==== Record set ====

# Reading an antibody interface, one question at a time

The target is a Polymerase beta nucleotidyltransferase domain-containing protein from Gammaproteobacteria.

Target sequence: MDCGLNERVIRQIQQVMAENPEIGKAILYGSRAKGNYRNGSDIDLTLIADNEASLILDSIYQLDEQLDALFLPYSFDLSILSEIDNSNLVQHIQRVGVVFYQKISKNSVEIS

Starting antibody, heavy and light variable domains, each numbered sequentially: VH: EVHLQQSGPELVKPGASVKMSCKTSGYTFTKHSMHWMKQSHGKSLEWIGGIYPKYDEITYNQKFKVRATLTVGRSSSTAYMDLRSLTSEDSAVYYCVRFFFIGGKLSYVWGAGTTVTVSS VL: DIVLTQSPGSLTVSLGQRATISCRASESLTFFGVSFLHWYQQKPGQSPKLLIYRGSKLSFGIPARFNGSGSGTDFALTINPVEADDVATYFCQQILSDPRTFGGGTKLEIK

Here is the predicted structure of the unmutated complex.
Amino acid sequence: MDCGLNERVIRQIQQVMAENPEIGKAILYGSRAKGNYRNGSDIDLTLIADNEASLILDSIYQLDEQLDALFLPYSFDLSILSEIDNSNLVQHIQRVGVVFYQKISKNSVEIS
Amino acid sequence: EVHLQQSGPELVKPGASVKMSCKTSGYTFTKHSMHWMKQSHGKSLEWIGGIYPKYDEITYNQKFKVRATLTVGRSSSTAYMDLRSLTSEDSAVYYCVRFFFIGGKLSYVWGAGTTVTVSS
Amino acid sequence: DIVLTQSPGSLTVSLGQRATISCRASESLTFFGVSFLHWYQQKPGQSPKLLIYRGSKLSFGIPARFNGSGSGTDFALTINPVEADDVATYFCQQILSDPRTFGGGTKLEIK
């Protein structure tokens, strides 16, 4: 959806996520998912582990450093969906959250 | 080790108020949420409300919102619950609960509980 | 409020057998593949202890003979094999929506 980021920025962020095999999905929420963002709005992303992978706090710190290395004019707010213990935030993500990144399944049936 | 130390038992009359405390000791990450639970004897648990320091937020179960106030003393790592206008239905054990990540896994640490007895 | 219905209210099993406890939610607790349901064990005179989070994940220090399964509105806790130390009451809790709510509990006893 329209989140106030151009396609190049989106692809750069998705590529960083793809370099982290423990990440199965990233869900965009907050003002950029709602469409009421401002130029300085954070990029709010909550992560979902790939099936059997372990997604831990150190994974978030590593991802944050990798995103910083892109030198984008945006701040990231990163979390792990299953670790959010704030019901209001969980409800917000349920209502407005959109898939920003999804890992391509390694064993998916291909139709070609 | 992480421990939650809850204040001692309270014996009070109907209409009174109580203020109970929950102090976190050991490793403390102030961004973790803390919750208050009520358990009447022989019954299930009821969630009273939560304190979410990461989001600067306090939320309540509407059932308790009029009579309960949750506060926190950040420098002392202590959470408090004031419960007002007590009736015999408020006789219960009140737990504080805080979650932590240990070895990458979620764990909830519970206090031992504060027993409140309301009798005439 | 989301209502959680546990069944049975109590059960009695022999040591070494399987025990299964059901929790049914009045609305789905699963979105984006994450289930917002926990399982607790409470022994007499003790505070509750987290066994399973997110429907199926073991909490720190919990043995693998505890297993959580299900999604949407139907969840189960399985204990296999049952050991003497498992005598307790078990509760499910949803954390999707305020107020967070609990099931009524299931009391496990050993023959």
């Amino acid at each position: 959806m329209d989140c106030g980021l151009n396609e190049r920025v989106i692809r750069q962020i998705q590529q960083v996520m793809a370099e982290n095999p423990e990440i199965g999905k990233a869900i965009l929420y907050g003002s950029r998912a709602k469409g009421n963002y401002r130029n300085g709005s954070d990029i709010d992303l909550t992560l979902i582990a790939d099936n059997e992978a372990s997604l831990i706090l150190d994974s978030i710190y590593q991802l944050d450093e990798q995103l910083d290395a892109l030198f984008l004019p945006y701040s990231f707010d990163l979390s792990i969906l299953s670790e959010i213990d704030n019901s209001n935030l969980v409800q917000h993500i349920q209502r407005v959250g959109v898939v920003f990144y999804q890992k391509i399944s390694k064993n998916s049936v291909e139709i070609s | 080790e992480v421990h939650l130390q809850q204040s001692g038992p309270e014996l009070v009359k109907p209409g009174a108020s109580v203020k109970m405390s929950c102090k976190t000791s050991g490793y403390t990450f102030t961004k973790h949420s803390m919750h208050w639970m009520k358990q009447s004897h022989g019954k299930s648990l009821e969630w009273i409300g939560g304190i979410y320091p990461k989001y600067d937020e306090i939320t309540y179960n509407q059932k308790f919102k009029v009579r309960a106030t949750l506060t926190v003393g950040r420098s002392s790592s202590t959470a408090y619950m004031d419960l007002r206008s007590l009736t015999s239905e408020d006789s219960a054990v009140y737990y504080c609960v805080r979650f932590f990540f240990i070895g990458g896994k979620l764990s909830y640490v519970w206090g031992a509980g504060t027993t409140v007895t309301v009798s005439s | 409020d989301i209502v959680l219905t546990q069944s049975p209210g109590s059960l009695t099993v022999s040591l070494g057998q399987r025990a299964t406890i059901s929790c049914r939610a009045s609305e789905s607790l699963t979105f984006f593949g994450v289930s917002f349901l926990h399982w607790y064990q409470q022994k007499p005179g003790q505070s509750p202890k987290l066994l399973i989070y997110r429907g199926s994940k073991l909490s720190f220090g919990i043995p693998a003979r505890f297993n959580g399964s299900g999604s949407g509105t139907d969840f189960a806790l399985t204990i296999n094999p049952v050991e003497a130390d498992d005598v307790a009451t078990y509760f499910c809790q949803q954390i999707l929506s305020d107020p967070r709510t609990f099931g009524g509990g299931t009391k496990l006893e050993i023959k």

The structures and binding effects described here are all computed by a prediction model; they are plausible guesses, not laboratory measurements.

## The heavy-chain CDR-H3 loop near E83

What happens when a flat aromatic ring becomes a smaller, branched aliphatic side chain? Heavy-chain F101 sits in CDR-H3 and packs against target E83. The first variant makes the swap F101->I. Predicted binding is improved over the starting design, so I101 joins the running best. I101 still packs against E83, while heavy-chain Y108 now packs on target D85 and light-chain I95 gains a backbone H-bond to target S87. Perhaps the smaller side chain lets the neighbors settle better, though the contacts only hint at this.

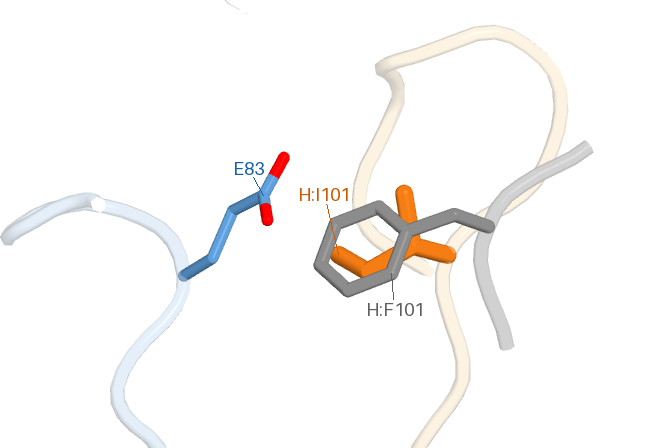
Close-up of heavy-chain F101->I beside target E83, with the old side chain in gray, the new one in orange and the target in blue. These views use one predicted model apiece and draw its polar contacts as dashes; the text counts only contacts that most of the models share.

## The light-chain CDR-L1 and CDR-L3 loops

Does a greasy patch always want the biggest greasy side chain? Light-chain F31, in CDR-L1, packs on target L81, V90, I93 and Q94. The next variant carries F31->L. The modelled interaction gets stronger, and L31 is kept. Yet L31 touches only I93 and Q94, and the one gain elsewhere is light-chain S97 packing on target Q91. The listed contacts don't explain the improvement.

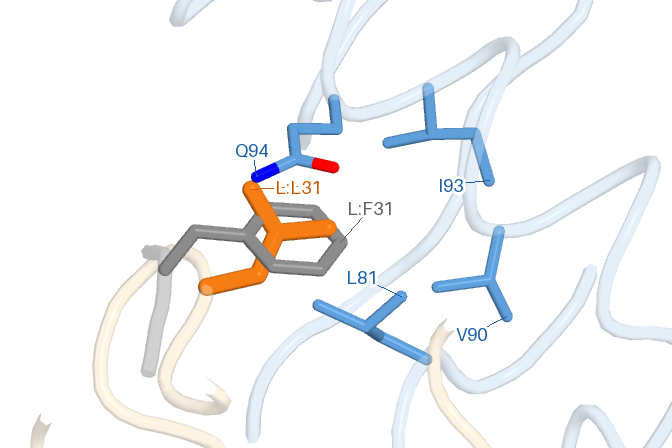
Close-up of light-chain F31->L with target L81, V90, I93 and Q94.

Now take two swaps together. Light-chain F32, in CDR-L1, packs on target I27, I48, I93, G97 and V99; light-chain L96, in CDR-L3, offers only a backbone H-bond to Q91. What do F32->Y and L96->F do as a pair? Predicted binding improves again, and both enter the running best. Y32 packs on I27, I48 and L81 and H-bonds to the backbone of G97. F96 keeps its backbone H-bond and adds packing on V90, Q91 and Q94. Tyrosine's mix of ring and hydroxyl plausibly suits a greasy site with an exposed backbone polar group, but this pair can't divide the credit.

====

_Work request_:
Write out every line from the entries where "polar" appears.

_Answer to the exercise_:
Close-up of heavy-chain F101->I beside target E83, with the old side chain in gray, the new one in orange and the target in blue. These views use one predicted model apiece and draw its polar contacts as dashes; the text counts only contacts that most of the models share.
Now take two swaps together. Light-chain F32, in CDR-L1, packs on target I27, I48, I93, G97 and V99; light-chain L96, in CDR-L3, offers only a backbone H-bond to Q91. What do F32->Y and L96->F do as a pair? Predicted binding improves again, and both enter the running best. Y32 packs on I27, I48 and L81 and H-bonds to the backbone of G97. F96 keeps its backbone H-bond and adds packing on V90, Q91 and Q94. Tyrosine's mix of ring and hydroxyl plausibly suits a greasy site with an exposed backbone polar group, but this pair can't divide the credit.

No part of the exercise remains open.